Assigned task
Only these lines of the data below are wanted: the one with "Designing a minibinder", the one with "The surface covered", and any lines between them, each repeated exactly.

Dataset records
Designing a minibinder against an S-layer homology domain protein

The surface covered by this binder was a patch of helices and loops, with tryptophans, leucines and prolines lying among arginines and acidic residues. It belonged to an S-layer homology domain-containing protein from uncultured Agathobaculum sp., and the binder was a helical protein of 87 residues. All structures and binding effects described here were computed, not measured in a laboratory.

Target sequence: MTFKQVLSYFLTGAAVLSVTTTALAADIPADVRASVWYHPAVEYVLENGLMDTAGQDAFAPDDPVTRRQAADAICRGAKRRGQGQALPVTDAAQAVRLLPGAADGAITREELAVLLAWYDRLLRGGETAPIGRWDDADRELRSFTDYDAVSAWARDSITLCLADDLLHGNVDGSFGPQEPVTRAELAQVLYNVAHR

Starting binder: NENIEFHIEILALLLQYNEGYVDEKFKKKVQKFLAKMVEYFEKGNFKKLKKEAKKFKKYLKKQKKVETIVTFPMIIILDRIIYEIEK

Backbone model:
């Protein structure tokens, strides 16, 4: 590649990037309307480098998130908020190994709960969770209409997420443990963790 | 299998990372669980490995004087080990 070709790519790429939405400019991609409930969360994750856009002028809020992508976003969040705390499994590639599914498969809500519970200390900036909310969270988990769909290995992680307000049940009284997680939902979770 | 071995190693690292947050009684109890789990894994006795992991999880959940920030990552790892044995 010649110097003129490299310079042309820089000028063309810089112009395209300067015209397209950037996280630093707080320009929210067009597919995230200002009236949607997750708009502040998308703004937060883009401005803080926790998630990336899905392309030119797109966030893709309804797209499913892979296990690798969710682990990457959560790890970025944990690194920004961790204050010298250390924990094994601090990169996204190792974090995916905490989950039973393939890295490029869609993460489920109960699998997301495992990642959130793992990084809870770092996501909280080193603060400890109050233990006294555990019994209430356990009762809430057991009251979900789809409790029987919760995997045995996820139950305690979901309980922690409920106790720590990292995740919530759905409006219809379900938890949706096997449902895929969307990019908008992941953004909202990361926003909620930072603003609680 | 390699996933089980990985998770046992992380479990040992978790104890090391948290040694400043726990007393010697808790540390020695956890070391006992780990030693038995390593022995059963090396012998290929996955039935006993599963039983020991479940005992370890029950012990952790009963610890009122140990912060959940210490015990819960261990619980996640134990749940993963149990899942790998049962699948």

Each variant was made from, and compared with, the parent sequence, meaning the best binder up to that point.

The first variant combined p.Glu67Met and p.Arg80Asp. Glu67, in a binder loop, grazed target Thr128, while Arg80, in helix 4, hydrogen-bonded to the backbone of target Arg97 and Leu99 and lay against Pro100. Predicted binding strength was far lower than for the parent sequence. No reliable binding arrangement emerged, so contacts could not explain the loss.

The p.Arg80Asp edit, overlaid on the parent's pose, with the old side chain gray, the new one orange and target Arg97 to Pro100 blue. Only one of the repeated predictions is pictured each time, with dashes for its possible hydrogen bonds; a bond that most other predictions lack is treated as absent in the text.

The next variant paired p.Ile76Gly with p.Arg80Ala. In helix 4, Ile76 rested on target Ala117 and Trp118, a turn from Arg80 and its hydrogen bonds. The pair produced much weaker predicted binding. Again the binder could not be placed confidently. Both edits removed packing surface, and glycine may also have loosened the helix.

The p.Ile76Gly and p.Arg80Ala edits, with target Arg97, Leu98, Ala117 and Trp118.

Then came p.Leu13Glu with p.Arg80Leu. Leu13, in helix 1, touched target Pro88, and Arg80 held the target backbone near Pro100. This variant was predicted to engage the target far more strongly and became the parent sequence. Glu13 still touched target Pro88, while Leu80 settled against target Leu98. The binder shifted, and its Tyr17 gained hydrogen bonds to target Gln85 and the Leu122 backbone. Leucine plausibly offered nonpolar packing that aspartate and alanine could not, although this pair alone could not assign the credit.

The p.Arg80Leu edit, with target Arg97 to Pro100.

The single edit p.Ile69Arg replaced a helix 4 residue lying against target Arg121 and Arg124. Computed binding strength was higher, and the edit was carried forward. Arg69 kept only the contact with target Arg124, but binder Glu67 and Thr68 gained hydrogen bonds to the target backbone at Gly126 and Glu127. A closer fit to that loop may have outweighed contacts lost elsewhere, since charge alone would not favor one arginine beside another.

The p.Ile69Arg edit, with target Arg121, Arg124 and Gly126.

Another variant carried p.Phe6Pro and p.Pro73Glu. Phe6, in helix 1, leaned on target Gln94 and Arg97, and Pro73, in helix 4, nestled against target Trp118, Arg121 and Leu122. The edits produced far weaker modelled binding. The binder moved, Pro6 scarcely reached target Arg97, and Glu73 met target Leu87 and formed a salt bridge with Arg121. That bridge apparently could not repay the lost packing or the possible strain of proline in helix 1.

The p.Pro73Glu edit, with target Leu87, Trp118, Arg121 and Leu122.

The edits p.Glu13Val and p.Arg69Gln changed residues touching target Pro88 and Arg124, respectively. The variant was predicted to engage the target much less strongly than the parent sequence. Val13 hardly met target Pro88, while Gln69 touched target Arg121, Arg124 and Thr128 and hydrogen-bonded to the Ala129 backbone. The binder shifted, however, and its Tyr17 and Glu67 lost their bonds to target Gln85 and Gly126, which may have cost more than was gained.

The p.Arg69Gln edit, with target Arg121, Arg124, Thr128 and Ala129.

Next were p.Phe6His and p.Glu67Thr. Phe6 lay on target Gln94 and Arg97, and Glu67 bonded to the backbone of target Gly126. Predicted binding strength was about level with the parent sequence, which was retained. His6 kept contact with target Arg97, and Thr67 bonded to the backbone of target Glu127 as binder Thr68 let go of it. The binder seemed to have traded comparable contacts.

---

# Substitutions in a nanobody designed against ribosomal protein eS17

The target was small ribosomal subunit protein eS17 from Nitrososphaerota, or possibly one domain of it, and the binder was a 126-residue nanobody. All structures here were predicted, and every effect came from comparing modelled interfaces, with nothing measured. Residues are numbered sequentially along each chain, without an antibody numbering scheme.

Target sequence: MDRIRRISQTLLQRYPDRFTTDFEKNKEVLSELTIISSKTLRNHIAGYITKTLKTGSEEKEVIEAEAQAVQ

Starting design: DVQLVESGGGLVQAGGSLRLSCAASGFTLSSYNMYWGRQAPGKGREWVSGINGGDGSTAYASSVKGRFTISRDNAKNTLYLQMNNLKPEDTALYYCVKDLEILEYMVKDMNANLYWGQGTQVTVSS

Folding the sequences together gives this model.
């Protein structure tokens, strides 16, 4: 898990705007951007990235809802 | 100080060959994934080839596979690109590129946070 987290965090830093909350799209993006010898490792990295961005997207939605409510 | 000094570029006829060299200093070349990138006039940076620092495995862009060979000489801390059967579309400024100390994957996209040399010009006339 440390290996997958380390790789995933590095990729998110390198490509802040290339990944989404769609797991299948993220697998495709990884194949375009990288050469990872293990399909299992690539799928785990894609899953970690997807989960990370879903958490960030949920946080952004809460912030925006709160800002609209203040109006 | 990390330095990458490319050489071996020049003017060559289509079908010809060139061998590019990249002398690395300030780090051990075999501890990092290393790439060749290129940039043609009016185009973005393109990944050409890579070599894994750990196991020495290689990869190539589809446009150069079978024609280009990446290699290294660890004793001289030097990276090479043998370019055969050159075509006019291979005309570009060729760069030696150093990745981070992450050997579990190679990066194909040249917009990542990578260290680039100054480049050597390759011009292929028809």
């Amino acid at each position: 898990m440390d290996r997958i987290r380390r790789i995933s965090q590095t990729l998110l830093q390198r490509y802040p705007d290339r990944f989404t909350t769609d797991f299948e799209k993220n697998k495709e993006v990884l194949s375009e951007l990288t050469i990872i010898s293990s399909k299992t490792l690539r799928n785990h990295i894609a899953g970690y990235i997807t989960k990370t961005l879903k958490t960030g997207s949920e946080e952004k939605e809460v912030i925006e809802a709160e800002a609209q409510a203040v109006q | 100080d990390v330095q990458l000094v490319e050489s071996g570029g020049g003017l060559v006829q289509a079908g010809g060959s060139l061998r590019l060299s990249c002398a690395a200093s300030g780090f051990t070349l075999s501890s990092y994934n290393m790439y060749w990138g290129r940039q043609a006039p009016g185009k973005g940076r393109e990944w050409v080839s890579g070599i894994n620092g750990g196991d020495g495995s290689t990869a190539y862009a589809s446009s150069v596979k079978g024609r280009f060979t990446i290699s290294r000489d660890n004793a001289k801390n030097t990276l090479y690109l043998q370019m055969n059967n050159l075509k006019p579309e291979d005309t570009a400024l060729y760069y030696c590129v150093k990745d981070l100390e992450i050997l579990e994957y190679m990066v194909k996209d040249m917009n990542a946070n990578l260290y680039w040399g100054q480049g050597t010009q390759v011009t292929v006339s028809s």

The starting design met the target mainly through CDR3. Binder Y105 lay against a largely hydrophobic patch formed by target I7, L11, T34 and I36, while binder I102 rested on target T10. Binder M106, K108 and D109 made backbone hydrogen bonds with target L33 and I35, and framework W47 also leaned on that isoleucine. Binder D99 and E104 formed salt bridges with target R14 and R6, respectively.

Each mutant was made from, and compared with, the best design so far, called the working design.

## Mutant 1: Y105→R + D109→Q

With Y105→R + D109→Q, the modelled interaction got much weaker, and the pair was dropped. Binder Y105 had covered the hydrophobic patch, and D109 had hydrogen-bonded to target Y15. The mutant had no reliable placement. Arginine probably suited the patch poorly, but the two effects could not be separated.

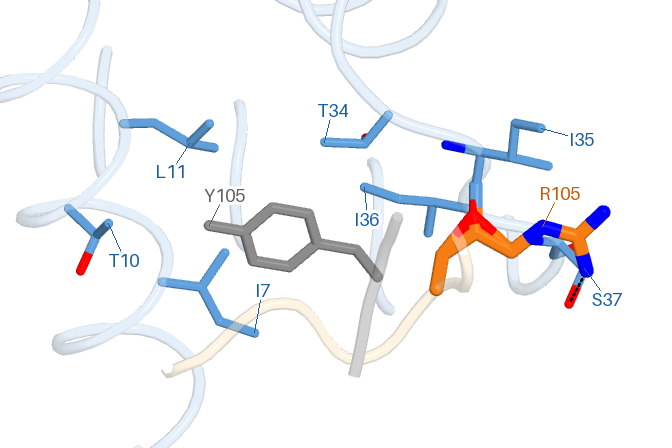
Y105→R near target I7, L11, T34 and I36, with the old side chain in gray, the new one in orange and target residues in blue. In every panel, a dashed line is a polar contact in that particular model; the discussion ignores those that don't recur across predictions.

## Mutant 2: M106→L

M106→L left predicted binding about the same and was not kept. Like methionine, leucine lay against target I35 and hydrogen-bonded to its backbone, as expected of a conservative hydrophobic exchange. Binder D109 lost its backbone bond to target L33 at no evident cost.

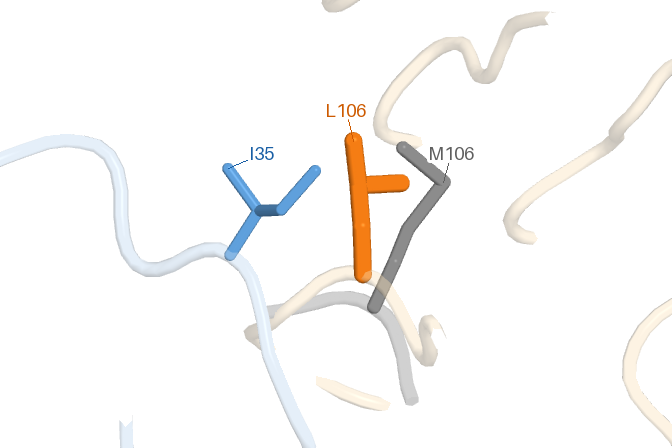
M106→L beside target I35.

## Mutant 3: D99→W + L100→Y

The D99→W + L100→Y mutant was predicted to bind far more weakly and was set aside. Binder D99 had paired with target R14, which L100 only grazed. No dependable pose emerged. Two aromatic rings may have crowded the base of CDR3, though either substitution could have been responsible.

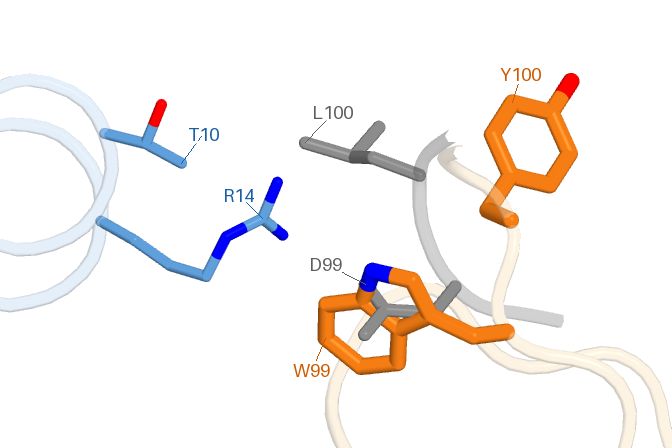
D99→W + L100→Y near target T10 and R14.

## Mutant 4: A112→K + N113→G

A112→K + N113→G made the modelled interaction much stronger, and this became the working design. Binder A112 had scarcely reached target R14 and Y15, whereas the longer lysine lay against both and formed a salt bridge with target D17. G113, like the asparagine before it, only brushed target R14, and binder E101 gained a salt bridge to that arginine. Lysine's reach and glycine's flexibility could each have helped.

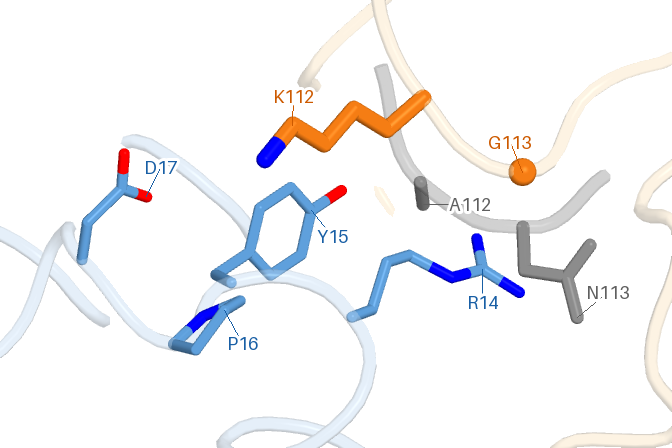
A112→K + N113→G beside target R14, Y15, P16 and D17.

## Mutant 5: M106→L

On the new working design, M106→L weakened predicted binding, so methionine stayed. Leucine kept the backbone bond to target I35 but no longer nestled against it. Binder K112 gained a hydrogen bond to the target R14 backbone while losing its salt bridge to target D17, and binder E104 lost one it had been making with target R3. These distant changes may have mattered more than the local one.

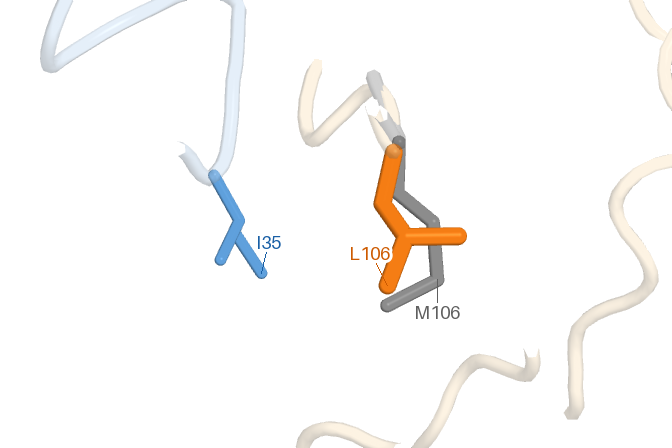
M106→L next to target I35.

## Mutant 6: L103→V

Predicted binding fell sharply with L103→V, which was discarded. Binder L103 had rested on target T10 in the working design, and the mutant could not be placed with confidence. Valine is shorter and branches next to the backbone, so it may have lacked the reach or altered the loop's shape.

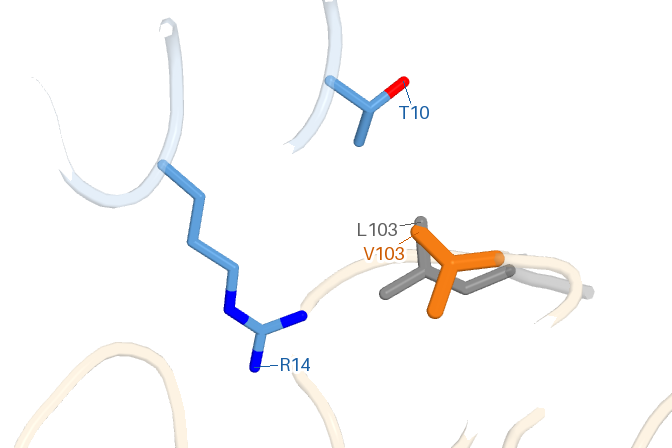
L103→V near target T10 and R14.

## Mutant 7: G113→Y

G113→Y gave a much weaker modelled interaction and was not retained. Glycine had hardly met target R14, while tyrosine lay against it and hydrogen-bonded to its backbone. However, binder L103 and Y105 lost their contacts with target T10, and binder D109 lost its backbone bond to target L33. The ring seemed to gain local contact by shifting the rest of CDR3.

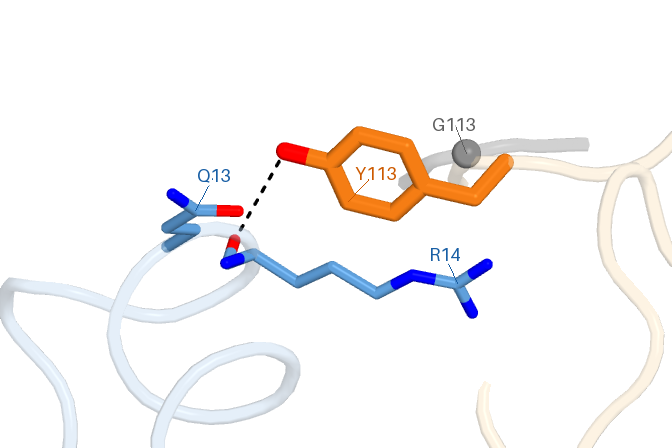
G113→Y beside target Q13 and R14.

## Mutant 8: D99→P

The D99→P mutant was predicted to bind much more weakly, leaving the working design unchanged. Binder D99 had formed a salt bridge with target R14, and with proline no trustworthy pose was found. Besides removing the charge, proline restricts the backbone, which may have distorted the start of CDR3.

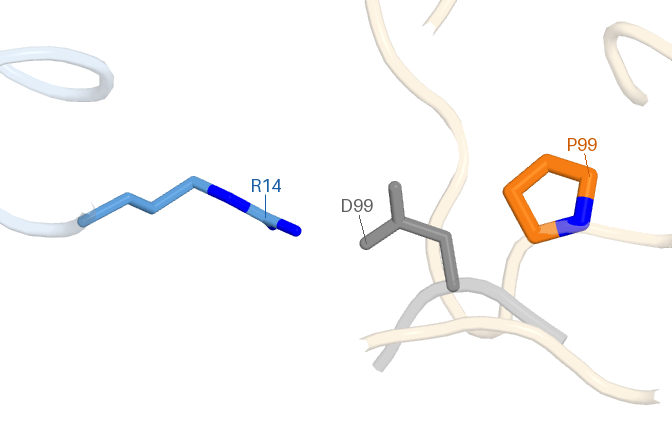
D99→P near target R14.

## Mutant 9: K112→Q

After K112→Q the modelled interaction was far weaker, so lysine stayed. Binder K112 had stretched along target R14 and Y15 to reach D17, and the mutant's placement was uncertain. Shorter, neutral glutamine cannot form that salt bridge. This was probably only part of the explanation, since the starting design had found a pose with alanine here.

Exercise output
Designing a minibinder against an S-layer homology domain protein

The surface covered by this binder was a patch of helices and loops, with tryptophans, leucines and prolines lying among arginines and acidic residues. It belonged to an S-layer homology domain-containing protein from uncultured Agathobaculum sp., and the binder was a helical protein of 87 residues. All structures and binding effects described here were computed, not measured in a laboratory.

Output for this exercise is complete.